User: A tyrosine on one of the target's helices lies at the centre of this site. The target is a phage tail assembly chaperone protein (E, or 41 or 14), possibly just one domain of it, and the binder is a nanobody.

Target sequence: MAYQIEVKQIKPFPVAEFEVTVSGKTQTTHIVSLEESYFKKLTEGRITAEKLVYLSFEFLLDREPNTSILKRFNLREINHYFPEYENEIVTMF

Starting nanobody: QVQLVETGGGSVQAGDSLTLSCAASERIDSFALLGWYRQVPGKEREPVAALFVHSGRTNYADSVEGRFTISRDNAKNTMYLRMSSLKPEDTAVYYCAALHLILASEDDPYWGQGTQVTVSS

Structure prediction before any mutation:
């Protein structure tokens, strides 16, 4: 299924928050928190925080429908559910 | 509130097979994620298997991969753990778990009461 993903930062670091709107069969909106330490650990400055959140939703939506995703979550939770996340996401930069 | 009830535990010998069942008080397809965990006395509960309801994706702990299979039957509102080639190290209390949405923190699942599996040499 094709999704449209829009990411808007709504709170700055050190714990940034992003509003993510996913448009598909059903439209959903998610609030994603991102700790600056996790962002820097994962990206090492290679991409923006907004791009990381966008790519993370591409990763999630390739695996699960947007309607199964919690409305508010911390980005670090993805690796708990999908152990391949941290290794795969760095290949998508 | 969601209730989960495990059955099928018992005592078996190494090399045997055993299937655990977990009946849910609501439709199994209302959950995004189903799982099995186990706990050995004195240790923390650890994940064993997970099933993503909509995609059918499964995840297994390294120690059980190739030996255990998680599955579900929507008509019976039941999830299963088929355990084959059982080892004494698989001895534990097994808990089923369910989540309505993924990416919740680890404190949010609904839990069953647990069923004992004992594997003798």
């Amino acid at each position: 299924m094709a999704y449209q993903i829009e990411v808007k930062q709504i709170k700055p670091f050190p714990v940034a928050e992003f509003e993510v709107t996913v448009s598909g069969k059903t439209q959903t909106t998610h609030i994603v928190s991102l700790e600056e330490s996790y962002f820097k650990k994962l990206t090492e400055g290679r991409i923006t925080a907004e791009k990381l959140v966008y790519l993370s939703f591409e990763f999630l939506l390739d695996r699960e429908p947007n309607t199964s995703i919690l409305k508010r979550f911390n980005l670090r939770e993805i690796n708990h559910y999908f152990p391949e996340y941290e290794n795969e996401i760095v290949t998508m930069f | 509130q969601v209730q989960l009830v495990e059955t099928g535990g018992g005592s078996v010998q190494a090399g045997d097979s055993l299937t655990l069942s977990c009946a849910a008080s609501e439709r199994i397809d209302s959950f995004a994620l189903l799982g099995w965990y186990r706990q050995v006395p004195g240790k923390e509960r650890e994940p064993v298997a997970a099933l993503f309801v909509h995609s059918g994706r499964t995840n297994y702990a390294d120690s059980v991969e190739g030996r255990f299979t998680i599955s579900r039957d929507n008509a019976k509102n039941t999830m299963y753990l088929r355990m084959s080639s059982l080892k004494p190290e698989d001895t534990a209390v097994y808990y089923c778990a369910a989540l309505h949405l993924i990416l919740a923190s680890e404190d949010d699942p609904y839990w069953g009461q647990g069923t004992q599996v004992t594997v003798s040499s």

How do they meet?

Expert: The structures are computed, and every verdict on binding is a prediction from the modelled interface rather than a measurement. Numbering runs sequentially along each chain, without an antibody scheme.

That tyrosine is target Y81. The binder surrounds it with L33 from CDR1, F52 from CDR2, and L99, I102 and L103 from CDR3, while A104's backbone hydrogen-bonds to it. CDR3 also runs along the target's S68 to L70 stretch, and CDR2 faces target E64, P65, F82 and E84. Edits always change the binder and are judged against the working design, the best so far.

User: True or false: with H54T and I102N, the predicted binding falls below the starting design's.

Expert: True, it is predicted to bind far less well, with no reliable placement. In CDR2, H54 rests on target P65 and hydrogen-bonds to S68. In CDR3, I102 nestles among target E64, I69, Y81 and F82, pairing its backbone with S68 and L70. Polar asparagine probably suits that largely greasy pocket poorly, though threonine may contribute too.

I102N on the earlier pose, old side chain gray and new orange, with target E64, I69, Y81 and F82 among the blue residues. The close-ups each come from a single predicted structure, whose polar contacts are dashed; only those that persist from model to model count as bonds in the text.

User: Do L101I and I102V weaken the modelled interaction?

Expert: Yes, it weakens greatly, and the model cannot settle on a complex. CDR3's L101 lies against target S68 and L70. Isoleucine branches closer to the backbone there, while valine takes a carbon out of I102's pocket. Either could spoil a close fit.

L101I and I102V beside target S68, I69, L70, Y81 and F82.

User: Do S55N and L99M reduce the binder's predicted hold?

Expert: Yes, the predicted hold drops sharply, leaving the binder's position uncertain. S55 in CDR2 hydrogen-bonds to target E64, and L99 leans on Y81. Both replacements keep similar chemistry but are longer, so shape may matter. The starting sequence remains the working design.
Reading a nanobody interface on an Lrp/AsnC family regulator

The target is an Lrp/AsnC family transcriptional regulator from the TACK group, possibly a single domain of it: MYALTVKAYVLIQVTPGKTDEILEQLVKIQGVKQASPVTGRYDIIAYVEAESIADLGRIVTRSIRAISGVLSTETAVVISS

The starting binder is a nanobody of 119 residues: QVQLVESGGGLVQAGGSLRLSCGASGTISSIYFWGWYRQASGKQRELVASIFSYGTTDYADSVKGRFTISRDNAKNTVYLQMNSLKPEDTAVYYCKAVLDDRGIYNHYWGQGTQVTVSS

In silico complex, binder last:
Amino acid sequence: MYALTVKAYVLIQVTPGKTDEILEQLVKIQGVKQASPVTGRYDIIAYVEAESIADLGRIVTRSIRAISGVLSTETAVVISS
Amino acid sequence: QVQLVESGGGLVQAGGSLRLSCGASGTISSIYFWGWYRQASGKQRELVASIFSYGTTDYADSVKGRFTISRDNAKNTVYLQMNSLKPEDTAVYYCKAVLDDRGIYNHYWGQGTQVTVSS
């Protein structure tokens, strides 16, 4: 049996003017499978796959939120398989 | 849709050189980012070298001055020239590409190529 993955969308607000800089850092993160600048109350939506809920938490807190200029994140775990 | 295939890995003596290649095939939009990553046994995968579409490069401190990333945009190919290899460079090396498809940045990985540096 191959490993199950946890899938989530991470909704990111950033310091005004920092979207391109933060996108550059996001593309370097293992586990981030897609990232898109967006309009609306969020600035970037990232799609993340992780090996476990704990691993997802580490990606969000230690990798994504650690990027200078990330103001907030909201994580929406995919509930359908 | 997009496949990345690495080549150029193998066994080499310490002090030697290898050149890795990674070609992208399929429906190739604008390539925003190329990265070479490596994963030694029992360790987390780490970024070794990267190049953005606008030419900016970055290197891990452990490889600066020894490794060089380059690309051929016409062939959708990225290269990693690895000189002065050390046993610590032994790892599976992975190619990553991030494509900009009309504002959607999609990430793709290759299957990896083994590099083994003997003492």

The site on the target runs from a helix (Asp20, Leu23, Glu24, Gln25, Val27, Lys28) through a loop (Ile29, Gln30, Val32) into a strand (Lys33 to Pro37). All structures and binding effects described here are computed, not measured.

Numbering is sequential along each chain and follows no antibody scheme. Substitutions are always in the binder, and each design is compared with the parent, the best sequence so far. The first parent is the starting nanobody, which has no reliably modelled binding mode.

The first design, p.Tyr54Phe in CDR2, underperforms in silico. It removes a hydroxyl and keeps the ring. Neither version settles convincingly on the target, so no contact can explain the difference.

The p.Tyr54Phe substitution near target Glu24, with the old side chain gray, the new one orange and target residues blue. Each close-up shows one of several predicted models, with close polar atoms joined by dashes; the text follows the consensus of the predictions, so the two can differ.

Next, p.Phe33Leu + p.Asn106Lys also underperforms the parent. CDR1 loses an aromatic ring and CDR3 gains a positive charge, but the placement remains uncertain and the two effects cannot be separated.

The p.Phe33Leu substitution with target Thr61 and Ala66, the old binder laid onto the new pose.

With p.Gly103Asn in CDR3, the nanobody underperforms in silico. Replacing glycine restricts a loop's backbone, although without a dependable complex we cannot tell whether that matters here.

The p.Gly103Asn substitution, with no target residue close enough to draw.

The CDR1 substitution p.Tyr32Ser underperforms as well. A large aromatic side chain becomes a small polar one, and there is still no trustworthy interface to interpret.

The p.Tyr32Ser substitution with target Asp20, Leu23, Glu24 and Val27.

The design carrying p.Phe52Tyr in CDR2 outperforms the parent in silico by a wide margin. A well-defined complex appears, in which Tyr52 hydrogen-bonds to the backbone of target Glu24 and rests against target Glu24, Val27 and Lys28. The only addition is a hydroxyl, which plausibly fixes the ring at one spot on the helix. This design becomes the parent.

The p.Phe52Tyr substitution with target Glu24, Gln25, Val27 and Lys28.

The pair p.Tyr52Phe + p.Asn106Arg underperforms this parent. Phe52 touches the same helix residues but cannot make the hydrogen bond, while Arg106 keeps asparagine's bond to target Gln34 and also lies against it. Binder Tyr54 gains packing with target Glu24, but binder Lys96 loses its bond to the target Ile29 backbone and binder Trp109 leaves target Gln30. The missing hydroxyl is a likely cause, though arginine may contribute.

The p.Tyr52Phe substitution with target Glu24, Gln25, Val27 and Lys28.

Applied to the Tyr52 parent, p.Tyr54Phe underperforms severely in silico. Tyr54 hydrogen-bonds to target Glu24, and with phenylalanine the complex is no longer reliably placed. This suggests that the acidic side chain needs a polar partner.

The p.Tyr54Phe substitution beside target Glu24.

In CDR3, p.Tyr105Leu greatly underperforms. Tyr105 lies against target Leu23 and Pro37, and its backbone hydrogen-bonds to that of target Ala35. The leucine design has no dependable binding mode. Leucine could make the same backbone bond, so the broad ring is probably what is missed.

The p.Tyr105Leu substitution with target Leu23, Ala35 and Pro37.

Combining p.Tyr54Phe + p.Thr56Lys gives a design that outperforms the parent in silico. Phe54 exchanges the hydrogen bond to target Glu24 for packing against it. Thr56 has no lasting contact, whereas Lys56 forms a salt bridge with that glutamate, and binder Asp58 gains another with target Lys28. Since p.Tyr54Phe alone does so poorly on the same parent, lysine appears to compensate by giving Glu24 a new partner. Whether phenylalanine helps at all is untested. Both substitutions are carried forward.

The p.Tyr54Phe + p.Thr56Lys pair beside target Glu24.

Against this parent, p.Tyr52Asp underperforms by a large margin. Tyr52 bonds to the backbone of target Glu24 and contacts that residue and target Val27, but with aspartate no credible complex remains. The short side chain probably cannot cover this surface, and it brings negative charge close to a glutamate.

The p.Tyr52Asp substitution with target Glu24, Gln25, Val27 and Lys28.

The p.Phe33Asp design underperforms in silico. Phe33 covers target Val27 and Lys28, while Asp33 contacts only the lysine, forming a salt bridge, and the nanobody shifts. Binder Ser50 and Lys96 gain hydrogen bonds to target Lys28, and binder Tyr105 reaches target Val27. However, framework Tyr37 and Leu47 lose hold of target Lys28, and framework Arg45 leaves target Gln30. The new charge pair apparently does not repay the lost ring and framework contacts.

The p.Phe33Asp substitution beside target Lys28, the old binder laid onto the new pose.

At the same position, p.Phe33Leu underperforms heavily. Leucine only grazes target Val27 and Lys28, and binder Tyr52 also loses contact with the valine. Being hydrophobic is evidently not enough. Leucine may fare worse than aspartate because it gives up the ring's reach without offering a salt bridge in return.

• EXERCISE DESCRIPTION: For this exercise, gather every line of the data that contains the word "loses".

• REPLY TO THE TASK:
Next, p.Phe33Leu + p.Asn106Lys also underperforms the parent. CDR1 loses an aromatic ring and CDR3 gains a positive charge, but the placement remains uncertain and the two effects cannot be separated.
The pair p.Tyr52Phe + p.Asn106Arg underperforms this parent. Phe52 touches the same helix residues but cannot make the hydrogen bond, while Arg106 keeps asparagine's bond to target Gln34 and also lies against it. Binder Tyr54 gains packing with target Glu24, but binder Lys96 loses its bond to the target Ile29 backbone and binder Trp109 leaves target Gln30. The missing hydroxyl is a likely cause, though arginine may contribute.
At the same position, p.Phe33Leu underperforms heavily. Leucine only grazes target Val27 and Lys28, and binder Tyr52 also loses contact with the valine. Being hydrophobic is evidently not enough. Leucine may fare worse than aspartate because it gives up the ring's reach without offering a salt bridge in return.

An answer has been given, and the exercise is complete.